UN in record Syria aid appeal as crisis deepens
The United Nations launched a record $5.2-billion aid appeal for Syria yesterday as regime forces sought to capitalise on recent victories over the rebels, sending reinforcements to battlefields Homs and Aleppo.
The world body, meanwhile, scrambled to find replacement troops for its peacekeeping mission on the Golan Heights after heavy fighting between regime forces and rebels near its headquarters on Thursday prompted Austria to announce it was pulling out.
The sum sought by the UN by far overshadows the $2.2 billion (1.7 billion euros) that it appealed for in 2003 to help cope with the crisis sparked by the war in Iraq.
But UN officials said the number of people in need inside Syria and in neighbouring countries was set to spiral as the conflict drags on for a third year.
The world body said that a total of $3.8 billion was needed to help Syrian refugees who have spilled across the country's borders to escape fighting in their homeland.
The figure for operations inside Syria, meanwhile, was $1.4 billion.

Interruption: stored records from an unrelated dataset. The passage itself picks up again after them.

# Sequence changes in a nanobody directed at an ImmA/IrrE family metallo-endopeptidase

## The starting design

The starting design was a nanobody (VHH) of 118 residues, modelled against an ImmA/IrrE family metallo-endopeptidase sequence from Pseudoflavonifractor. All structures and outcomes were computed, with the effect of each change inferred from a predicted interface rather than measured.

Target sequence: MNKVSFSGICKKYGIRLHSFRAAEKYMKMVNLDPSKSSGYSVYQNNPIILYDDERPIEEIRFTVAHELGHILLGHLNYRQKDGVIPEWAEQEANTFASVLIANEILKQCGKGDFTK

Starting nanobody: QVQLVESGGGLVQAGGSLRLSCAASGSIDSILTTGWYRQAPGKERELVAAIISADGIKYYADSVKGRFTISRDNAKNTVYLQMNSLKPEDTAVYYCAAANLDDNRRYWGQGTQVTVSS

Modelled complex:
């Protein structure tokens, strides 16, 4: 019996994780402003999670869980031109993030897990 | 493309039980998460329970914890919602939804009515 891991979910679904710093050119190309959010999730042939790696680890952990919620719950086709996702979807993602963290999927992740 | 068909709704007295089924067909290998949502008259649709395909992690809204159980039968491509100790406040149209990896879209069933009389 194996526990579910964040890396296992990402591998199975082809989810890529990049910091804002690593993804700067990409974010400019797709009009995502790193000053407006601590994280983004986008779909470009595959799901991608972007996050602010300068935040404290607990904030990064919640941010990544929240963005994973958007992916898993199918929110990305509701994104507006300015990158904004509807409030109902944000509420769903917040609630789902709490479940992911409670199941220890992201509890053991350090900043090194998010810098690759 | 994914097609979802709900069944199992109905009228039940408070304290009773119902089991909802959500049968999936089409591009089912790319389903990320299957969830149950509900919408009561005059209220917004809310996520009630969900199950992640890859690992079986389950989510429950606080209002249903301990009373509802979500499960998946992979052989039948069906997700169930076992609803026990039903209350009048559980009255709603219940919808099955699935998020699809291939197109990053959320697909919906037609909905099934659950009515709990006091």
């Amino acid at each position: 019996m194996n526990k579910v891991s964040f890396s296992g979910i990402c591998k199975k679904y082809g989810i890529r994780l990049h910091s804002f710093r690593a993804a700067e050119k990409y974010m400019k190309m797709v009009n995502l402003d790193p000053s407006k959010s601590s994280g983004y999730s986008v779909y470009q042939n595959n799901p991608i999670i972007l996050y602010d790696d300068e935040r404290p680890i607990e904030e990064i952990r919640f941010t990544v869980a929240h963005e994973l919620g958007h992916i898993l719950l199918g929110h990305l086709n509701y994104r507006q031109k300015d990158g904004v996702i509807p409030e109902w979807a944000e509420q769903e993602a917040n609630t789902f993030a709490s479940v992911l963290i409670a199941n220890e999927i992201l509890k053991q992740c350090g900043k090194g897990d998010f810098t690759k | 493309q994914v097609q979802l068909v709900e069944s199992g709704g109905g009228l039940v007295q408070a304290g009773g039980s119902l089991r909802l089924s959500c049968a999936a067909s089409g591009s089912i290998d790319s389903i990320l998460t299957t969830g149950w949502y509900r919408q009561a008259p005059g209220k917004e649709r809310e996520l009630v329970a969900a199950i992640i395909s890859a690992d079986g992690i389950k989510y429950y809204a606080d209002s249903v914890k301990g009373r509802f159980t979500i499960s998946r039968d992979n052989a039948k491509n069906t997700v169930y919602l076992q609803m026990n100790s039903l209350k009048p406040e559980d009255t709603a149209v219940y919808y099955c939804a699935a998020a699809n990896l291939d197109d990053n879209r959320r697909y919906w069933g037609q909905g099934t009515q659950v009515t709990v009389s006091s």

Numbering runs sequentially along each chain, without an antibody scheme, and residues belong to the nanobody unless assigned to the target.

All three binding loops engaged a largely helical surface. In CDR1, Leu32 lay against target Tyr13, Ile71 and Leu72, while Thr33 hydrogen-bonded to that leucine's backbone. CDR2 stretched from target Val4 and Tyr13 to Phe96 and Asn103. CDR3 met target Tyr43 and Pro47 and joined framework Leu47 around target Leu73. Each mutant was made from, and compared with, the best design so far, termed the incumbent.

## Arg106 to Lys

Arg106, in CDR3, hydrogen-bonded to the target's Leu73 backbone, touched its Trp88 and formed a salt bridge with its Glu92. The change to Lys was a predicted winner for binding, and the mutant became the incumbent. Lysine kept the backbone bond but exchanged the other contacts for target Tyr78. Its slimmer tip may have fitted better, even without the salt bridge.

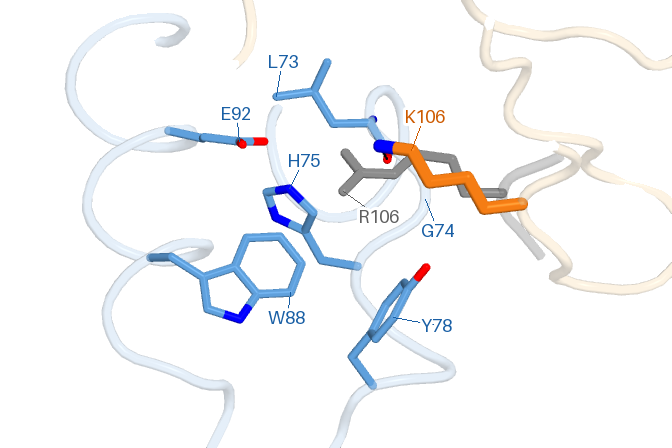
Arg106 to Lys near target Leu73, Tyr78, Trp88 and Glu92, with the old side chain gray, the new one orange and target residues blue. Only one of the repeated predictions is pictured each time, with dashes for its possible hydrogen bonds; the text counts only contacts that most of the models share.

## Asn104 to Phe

More than 94,000 people have been killed and some 1.6 million Syrians have fled the country since the civil war began in March 2011 after a crackdown on protests against President Bashar al-Assad's regime.
The number of refugees is expected to reach at least 3.45 million by the end of this year, according to the UN appeal.
Within the country, a total of 6.8 million people are forecast to need aid this year, the majority of them people who have been forced to flee their homes because of the fighting.
Syria's pre-war population was 20.8 million.
Syrian government forces were trying to mop up final pockets of rebel resistance north of Qusayr, the border town which they retook on Wednesday bolstered by Lebanese Hezbollah fighters.